■ **Problem to work on**:
Since the listing below shows pictures, leave them out and write out exactly the lines from the line with "Modeller: It falls" to the line with "Modeller: The modelled interaction gets weaker.", both included, and no others.

┄┄┄┄┄┄┄┄┄┄┄┄┄┄┄┄┄┄┄┄

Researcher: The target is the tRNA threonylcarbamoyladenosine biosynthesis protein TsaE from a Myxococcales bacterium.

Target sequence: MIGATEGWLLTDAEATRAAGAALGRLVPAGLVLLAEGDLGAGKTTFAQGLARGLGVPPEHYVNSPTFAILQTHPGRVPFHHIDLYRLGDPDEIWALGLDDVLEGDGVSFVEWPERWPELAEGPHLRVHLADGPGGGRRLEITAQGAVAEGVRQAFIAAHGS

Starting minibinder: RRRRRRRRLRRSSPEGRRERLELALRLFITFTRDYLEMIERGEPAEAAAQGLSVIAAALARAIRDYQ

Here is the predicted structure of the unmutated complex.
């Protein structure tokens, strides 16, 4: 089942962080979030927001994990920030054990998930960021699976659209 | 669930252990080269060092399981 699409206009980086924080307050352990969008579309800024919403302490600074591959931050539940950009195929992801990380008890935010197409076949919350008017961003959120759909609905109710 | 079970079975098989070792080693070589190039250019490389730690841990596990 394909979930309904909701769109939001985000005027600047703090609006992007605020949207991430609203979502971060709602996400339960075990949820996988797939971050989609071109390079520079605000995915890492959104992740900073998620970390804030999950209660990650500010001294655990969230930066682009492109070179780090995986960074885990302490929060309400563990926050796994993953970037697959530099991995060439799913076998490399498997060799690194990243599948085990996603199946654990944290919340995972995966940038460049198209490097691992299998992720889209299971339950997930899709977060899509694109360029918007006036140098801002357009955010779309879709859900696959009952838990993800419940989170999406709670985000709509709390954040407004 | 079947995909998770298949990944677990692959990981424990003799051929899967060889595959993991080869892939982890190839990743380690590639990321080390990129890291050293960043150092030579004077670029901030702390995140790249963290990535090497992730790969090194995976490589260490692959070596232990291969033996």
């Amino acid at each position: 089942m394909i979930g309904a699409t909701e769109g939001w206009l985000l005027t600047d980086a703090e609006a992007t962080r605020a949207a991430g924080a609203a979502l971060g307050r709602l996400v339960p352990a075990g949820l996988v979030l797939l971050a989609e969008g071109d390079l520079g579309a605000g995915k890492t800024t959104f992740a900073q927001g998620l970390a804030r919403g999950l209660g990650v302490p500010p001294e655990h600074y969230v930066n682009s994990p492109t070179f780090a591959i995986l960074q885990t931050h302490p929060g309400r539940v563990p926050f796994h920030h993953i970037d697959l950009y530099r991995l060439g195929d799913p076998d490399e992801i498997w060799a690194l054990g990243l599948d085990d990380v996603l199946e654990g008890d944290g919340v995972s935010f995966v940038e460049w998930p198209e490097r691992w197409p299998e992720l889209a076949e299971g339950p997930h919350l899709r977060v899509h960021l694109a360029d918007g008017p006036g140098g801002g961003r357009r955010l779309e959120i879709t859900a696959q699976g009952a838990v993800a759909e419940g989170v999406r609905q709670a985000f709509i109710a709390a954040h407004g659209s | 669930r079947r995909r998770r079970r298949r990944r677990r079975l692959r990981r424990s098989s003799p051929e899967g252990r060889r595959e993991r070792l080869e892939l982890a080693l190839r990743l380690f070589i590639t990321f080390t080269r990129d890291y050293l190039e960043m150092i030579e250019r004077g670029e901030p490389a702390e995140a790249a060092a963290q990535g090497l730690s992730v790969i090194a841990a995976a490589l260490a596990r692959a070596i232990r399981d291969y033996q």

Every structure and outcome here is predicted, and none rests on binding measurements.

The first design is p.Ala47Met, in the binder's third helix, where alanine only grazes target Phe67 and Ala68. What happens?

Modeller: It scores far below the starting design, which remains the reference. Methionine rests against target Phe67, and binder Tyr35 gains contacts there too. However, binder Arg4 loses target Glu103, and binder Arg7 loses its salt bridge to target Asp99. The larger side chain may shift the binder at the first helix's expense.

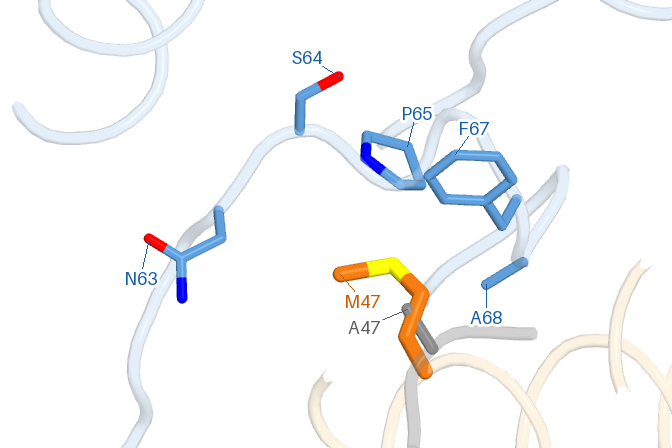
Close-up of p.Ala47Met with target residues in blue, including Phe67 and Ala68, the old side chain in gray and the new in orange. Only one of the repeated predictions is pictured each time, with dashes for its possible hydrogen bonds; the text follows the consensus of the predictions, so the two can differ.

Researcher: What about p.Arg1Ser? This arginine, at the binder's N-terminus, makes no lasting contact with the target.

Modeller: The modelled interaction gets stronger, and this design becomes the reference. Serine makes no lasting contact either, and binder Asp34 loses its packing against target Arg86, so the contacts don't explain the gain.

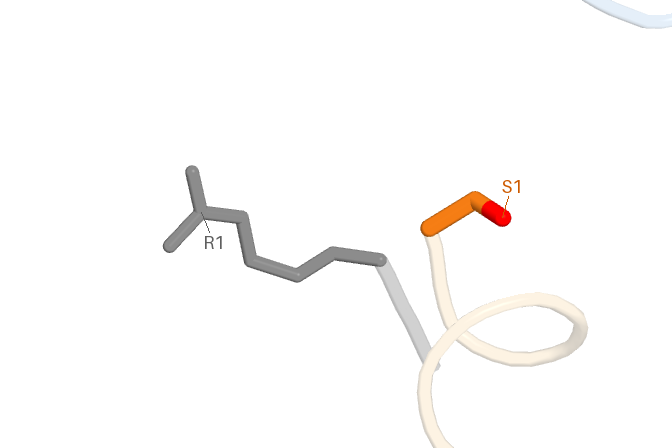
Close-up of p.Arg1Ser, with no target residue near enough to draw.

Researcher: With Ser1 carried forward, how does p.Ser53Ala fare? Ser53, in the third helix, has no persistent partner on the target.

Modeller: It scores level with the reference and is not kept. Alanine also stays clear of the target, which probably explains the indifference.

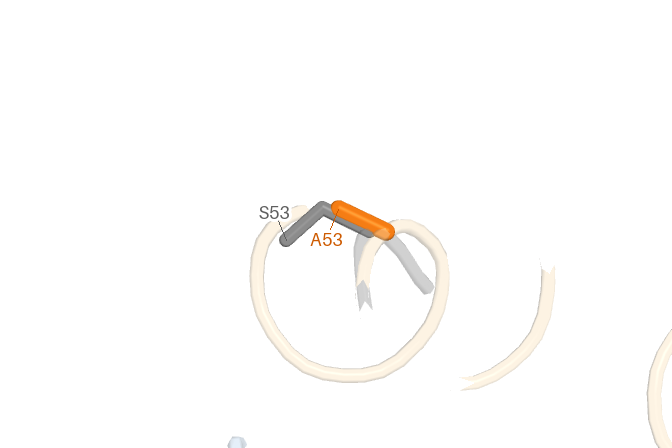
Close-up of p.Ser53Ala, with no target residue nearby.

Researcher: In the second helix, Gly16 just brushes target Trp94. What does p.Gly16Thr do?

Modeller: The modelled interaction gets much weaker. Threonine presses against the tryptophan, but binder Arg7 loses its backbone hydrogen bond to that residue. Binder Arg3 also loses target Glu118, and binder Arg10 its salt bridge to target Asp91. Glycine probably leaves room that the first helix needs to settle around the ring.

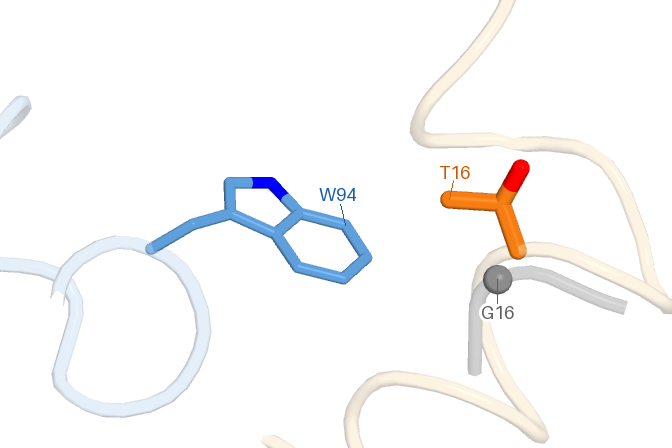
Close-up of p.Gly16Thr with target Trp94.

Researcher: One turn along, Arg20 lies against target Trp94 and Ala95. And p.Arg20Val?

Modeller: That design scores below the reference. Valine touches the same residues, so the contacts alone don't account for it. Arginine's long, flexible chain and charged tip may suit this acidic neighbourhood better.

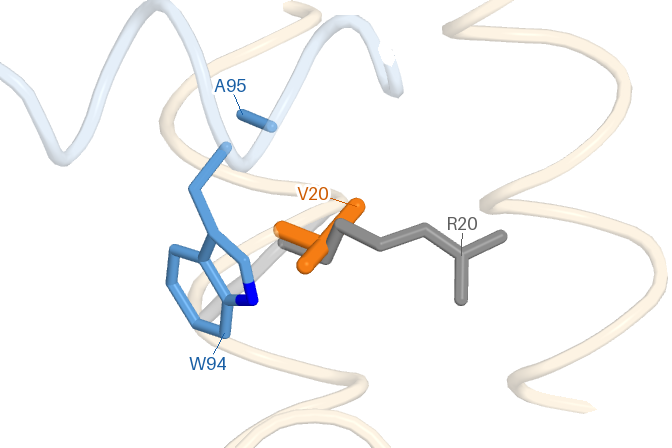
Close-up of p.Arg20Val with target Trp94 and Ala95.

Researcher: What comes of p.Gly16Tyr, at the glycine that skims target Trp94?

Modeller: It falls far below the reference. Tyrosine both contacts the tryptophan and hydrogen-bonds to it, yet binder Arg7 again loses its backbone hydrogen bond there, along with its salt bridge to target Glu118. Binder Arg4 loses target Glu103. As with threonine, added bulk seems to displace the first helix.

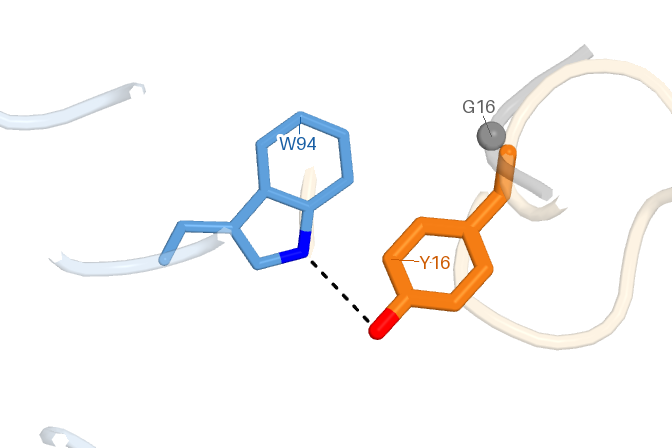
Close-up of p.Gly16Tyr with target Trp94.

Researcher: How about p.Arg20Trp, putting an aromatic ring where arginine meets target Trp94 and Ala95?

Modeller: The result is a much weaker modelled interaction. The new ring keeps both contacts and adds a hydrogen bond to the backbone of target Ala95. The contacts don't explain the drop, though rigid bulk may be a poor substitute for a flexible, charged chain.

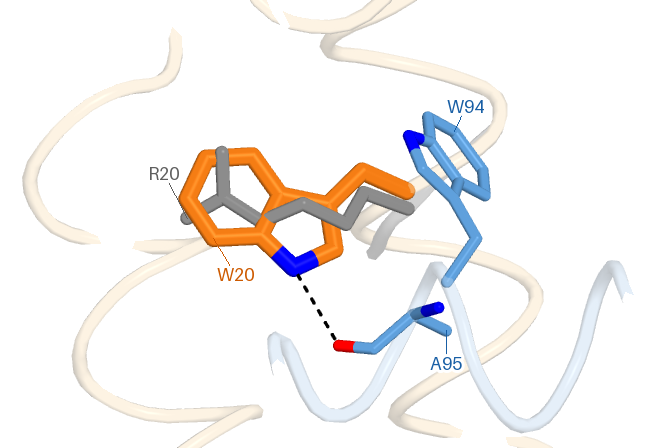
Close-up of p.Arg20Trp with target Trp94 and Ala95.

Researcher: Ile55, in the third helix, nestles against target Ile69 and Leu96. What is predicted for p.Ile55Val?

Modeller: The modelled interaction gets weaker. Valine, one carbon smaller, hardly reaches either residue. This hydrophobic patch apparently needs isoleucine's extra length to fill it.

┄┄┄┄┄┄┄┄┄┄┄┄┄┄┄┄┄┄┄┄

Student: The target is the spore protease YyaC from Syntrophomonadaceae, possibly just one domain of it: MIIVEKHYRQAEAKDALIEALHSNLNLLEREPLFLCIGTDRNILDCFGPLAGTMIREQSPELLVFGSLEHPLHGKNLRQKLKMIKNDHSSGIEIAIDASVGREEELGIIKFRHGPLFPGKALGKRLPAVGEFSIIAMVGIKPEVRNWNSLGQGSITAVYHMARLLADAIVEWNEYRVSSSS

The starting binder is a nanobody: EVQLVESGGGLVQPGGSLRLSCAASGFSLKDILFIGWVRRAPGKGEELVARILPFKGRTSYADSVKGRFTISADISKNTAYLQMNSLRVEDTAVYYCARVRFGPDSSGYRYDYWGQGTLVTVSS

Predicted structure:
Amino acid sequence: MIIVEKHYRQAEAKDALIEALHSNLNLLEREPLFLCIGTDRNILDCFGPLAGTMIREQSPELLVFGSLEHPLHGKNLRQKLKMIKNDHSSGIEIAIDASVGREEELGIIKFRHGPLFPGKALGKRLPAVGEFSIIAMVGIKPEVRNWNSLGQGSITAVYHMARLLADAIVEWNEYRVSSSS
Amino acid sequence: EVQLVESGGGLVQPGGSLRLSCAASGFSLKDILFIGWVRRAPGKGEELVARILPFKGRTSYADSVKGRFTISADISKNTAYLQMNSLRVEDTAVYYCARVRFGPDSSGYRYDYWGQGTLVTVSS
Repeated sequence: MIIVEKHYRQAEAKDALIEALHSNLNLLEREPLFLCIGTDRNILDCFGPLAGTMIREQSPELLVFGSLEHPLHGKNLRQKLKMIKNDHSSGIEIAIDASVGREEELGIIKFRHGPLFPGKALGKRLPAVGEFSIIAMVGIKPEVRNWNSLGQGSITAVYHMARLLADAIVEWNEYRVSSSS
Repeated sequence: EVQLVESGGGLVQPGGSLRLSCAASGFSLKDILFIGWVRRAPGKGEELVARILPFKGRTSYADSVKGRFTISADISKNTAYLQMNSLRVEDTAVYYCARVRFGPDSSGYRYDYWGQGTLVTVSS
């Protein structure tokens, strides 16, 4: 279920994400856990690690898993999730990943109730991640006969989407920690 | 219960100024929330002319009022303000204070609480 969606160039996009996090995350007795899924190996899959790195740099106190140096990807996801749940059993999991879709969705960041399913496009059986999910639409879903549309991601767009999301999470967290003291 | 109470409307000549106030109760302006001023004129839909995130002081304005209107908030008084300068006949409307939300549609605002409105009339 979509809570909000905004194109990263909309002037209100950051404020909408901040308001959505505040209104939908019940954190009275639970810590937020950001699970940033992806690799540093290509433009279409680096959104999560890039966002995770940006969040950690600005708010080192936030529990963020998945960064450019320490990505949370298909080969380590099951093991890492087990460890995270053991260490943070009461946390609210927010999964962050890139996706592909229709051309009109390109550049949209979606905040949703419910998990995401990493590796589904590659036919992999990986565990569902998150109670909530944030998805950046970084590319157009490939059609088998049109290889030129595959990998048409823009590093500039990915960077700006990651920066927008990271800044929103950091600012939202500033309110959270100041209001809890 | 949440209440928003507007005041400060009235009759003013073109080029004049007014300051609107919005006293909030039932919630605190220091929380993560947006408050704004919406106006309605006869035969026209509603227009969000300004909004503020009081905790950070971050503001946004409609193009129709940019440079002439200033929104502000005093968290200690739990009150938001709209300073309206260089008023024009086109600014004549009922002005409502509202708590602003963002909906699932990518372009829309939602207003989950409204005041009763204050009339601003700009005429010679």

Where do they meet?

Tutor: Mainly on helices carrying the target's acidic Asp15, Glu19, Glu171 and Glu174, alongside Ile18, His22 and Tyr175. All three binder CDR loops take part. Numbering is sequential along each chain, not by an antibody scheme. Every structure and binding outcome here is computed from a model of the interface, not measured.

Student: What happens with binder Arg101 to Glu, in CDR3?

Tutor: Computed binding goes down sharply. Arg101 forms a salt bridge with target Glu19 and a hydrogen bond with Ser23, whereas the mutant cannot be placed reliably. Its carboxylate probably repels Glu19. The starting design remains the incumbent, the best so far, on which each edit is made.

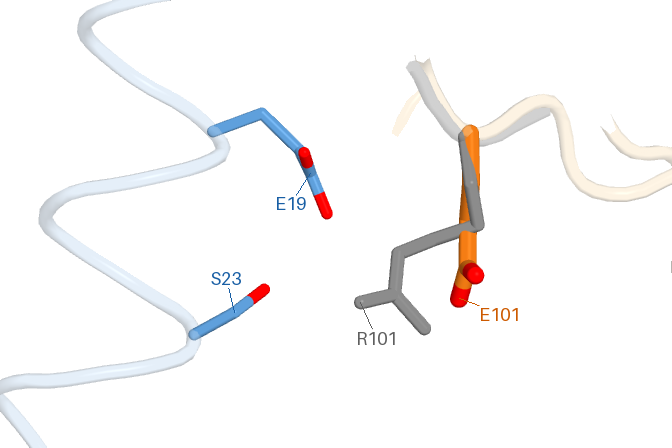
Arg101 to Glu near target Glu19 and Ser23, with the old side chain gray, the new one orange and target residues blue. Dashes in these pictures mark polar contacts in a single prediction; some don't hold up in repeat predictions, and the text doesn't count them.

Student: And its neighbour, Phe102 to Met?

┄┄┄┄┄┄┄┄┄┄┄┄┄┄┄┄┄┄┄┄

■ **Task response**:
Modeller: It falls far below the reference. Tyrosine both contacts the tryptophan and hydrogen-bonds to it, yet binder Arg7 again loses its backbone hydrogen bond there, along with its salt bridge to target Glu118. Binder Arg4 loses target Glu103. As with threonine, added bulk seems to displace the first helix.

Close-up of p.Gly16Tyr with target Trp94.

Researcher: How about p.Arg20Trp, putting an aromatic ring where arginine meets target Trp94 and Ala95?

Modeller: The result is a much weaker modelled interaction. The new ring keeps both contacts and adds a hydrogen bond to the backbone of target Ala95. The contacts don't explain the drop, though rigid bulk may be a poor substitute for a flexible, charged chain.

Close-up of p.Arg20Trp with target Trp94 and Ala95.

Researcher: Ile55, in the third helix, nestles against target Ile69 and Leu96. What is predicted for p.Ile55Val?

Modeller: The modelled interaction gets weaker. Valine, one carbon smaller, hardly reaches either residue. This hydrophobic patch apparently needs isoleucine's extra length to fill it.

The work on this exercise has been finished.